On 10/2/20 11:52 AM, Pavel Hrdina wrote:
On Fri, Oct 02, 2020 at 11:22:06AM +0200, Michal Privoznik wrote:
The virGDBusCallMethod() and virGDBusCallMethodWithFD() are
simple wrappers over g_dbus_connection_call_sync() and
g_dbus_connection_call_with_unix_fd_list_sync() respectively. The
documentation to these function states that passed parameters
(@message in our case) is consumed for 'convenient' inline use of
g_variant_new() [1]. But that means we must not unref the message
afterwards. To make it explicit that the message is consumed the
signature of our wrappers is changed too.
1: https://developer.gnome.org/gio/stable/GDBusConnection.html#g-dbus-connection-call-sync
Reported-by: Cole Robinson <crobinso@xxxxxxxxxx>
Signed-off-by: Michal Privoznik <mprivozn@xxxxxxxxxx>
---
src/rpc/virnetdaemon.c | 4 ++--
src/util/virfirewalld.c | 16 ++++++++--------
src/util/virgdbus.c | 29 ++++++++++++++++++++---------
src/util/virgdbus.h | 4 ++--
src/util/virpolkit.c | 4 ++--
src/util/virsystemd.c | 23 ++++++++---------------
6 files changed, 42 insertions(+), 38 deletions(-)
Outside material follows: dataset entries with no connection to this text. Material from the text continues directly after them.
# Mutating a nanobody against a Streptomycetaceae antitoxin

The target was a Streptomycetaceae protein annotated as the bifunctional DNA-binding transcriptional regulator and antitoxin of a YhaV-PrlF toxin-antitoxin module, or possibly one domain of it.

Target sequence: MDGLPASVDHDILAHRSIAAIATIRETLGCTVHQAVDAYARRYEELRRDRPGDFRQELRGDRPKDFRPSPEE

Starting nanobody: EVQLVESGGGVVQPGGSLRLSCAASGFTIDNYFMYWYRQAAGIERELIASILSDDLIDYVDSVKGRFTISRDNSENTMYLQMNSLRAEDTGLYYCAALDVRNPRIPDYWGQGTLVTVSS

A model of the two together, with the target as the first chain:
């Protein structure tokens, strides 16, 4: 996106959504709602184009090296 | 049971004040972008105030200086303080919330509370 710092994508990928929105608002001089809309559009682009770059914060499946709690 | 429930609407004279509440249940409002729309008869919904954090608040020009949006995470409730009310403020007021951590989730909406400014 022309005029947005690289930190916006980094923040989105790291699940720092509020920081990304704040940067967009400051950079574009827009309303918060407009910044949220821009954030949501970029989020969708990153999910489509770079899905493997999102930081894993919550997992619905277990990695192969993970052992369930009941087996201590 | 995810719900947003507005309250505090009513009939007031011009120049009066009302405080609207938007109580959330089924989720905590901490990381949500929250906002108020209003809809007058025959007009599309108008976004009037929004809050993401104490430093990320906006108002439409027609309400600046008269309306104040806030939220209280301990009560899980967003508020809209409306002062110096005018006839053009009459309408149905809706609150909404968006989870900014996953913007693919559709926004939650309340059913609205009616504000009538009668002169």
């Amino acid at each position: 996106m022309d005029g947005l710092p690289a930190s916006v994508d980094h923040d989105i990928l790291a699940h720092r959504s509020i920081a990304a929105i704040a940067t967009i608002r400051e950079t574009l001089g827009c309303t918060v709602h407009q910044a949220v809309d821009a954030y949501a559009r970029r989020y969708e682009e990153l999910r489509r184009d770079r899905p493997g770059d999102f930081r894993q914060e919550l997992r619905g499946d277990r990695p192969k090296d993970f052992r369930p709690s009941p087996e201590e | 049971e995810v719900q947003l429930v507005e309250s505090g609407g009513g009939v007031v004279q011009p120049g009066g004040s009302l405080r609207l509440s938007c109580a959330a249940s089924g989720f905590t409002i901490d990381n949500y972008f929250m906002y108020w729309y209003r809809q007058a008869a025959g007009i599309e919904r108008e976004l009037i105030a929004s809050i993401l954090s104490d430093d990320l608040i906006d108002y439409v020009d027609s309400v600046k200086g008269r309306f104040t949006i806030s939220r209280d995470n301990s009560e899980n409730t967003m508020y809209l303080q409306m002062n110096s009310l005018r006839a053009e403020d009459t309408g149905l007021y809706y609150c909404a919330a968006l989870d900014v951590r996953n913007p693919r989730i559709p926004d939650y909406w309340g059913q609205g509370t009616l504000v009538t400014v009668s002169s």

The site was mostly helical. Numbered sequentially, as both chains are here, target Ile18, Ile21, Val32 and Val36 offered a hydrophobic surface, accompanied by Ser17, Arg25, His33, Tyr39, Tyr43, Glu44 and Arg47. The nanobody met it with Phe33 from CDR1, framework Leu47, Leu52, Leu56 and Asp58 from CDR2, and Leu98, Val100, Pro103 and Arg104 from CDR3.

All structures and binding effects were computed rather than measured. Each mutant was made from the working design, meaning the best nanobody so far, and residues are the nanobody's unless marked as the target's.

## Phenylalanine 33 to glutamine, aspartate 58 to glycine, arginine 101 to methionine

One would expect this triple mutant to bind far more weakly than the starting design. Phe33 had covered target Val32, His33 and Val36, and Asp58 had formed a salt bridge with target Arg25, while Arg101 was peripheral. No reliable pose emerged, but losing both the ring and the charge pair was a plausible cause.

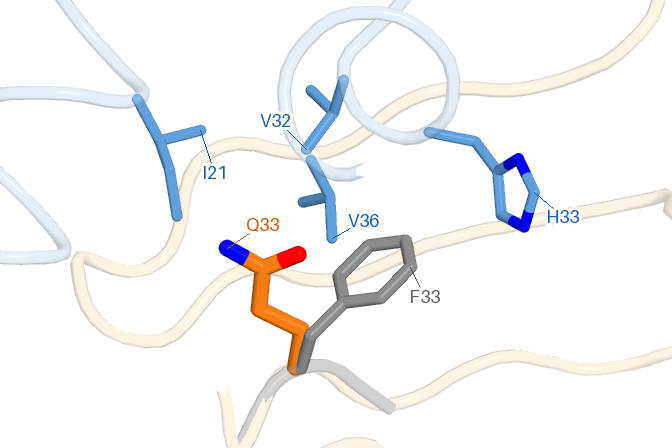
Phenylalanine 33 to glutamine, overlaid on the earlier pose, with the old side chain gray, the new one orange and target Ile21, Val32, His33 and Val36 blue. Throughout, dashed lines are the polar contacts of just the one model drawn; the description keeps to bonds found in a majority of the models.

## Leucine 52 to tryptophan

This doesn't look right, I know about the limitation and was counting
with it when introducing virgdbus.c where we call g_variant_ref_sink()
on the passed message.
g_variant_new() returns floating reference which makes it possible to us
it as described in the g_dbus_connection_call_sync() documentation but
for our convenience I changed the behavior in virGDBusCallMethod() to
make it a normal reference so it is not consumed. The motivation was to
not introduce a new reference concept into libvirt code.
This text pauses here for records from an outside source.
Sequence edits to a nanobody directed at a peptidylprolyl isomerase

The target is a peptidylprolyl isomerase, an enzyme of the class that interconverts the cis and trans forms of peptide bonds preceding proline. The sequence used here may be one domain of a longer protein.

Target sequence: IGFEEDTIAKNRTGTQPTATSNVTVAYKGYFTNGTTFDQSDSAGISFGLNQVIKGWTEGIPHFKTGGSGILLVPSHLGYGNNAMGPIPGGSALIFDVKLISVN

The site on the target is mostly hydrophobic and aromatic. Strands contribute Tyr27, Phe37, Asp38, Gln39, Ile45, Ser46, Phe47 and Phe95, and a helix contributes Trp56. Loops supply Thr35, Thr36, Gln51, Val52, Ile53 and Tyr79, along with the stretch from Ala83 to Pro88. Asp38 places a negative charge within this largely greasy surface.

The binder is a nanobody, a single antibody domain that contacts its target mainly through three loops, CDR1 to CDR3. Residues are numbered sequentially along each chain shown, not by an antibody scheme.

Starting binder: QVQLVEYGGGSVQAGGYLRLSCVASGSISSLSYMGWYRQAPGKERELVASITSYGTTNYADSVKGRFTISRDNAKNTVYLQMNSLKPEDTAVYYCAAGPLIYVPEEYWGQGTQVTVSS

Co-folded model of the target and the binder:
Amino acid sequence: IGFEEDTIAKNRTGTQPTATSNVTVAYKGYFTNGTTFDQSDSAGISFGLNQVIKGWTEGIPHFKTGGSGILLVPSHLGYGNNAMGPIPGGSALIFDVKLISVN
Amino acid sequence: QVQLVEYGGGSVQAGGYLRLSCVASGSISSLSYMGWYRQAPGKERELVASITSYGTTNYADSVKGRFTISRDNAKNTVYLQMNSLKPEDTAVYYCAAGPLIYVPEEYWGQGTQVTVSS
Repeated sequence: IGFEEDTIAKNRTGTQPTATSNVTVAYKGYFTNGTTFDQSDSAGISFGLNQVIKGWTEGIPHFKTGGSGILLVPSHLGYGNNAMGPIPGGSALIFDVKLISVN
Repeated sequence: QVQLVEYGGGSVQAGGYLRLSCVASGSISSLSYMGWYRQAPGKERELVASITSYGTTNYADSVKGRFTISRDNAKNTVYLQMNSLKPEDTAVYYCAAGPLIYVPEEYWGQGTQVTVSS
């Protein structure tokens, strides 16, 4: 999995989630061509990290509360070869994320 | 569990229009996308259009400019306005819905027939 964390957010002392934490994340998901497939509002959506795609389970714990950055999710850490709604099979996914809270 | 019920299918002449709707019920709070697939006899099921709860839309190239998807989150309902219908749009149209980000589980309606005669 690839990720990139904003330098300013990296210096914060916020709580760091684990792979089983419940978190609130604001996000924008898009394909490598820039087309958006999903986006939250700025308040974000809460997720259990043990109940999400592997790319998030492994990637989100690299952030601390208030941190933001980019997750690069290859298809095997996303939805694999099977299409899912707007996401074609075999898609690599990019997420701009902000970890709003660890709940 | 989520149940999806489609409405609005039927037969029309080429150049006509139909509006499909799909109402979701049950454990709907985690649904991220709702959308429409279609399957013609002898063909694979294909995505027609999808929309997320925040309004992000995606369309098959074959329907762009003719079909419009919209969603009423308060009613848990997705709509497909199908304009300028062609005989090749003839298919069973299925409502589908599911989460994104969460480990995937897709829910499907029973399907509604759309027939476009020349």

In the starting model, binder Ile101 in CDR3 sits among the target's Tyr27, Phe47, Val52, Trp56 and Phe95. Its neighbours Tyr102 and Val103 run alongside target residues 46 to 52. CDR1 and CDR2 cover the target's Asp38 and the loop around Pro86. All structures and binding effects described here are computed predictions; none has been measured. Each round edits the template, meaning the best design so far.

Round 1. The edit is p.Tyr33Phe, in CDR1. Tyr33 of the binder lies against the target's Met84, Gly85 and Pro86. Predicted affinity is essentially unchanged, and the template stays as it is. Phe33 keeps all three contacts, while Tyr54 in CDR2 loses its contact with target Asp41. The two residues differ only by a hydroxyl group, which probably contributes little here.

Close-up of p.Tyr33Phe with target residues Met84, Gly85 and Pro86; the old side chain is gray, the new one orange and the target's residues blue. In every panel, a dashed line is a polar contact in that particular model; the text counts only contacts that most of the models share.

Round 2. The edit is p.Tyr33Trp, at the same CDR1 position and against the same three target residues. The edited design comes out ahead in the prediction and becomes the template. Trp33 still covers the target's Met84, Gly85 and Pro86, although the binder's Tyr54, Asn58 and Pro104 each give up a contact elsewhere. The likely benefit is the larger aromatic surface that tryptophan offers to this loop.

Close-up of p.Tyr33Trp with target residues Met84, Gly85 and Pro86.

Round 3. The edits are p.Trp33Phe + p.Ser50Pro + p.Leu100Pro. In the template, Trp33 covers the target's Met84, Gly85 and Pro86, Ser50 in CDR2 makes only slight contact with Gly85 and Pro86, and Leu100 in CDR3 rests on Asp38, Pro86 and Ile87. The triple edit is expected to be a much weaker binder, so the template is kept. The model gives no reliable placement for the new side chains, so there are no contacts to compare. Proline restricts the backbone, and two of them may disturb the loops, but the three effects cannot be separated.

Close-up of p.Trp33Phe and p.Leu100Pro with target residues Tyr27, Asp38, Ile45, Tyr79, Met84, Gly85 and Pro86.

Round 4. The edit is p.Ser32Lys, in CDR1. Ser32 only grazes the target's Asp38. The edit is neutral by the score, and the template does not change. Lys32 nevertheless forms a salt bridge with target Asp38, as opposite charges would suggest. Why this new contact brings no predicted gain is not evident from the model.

I'll look into the issue but this should not happen. If you look into
g_dbus_connection_call_sync() code in GLib they call
g_variant_ref_sink() on the passed data as well and if they receive a
normal reference they will simply add a new normal reference instead of
consuming it.
In addition the GLib g_dbus_connection_call_sync() should not be called
from our tests because we mock this call.
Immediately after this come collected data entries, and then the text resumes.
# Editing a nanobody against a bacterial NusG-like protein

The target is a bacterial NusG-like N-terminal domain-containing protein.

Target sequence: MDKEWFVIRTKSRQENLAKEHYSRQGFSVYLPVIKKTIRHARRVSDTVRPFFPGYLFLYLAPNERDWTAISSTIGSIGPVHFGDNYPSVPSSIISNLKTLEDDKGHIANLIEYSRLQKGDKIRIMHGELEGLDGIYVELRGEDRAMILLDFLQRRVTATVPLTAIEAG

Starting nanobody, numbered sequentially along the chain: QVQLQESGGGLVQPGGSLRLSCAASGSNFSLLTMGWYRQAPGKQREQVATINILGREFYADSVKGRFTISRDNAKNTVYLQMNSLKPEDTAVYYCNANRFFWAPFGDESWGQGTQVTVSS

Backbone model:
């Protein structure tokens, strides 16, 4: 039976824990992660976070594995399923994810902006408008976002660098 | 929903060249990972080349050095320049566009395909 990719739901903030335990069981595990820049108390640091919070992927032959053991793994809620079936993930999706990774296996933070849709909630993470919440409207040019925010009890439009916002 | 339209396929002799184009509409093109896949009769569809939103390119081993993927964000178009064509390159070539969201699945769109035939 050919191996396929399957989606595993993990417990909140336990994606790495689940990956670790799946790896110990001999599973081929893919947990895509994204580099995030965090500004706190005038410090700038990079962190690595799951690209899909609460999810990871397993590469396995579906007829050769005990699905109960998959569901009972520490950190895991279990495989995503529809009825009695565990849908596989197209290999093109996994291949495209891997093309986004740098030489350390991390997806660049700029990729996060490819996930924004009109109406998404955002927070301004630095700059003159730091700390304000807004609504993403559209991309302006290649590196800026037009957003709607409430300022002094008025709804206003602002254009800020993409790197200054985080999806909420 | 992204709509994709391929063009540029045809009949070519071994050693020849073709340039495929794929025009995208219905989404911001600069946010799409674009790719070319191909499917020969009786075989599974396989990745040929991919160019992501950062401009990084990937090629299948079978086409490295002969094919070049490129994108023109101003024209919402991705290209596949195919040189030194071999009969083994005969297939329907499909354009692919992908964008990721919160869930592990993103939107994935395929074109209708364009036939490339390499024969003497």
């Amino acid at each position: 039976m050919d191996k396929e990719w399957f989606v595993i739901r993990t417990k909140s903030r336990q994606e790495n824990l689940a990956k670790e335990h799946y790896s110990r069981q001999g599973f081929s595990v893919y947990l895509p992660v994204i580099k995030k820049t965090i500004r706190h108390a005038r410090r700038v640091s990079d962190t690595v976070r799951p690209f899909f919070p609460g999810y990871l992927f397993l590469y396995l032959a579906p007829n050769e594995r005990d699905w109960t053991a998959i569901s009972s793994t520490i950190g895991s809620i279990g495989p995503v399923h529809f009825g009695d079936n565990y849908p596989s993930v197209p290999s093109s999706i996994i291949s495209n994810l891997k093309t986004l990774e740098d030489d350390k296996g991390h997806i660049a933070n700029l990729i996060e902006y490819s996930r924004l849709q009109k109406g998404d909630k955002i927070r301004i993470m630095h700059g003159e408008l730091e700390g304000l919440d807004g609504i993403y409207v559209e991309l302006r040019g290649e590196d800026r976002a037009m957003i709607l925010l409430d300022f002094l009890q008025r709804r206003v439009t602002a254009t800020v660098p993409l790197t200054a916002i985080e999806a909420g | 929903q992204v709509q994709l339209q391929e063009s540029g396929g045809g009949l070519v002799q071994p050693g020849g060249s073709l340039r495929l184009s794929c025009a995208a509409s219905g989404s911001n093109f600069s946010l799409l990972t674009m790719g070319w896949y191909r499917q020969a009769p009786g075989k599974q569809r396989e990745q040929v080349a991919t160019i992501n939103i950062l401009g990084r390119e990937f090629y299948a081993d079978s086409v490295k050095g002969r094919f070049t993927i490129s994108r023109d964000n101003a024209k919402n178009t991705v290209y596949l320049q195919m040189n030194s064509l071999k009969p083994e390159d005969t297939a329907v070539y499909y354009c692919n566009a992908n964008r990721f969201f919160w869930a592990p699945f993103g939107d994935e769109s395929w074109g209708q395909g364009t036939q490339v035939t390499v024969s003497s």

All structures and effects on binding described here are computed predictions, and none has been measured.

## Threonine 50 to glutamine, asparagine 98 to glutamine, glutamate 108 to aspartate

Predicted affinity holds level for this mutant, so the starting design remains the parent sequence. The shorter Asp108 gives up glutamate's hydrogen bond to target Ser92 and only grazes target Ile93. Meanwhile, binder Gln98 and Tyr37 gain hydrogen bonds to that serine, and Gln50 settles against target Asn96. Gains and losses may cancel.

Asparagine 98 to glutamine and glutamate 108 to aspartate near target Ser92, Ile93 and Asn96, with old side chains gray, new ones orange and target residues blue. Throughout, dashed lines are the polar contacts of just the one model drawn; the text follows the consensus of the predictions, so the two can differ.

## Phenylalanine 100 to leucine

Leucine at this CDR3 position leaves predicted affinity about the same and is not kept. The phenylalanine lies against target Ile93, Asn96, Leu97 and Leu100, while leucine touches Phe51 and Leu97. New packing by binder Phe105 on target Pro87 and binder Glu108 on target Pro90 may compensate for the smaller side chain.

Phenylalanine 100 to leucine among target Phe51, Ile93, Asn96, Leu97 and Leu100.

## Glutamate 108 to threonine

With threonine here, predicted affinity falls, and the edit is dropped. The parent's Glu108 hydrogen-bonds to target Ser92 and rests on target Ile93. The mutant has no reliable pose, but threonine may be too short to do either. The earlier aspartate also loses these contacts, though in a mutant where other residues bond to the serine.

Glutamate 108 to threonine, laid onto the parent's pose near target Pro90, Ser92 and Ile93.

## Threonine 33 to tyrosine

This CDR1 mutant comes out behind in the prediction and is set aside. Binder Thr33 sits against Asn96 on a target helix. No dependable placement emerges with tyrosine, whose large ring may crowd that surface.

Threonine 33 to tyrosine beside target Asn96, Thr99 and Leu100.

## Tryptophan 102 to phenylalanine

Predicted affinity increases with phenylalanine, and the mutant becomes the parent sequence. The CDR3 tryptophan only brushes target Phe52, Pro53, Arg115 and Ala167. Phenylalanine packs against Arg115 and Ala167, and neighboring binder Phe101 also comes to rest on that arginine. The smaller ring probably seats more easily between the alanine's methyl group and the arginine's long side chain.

I'll look again into the issue to figure out what's wrong.
g_variant_ref_sink() does not do what you think. Here's the code:
GVariant *
g_variant_ref_sink (GVariant *value)
{
g_return_val_if_fail (value != NULL, NULL);
g_return_val_if_fail (!g_atomic_ref_count_compare (&value->ref_count,
0), NULL);
g_variant_lock (value);
if (~value->state & STATE_FLOATING)
g_variant_ref (value);
else
value->state &= ~STATE_FLOATING;
g_variant_unlock (value);
return value;
}
So if the variant has STATE_FLOATING bit set (which it does), it doesn't
increase the refcounter. It just clears it.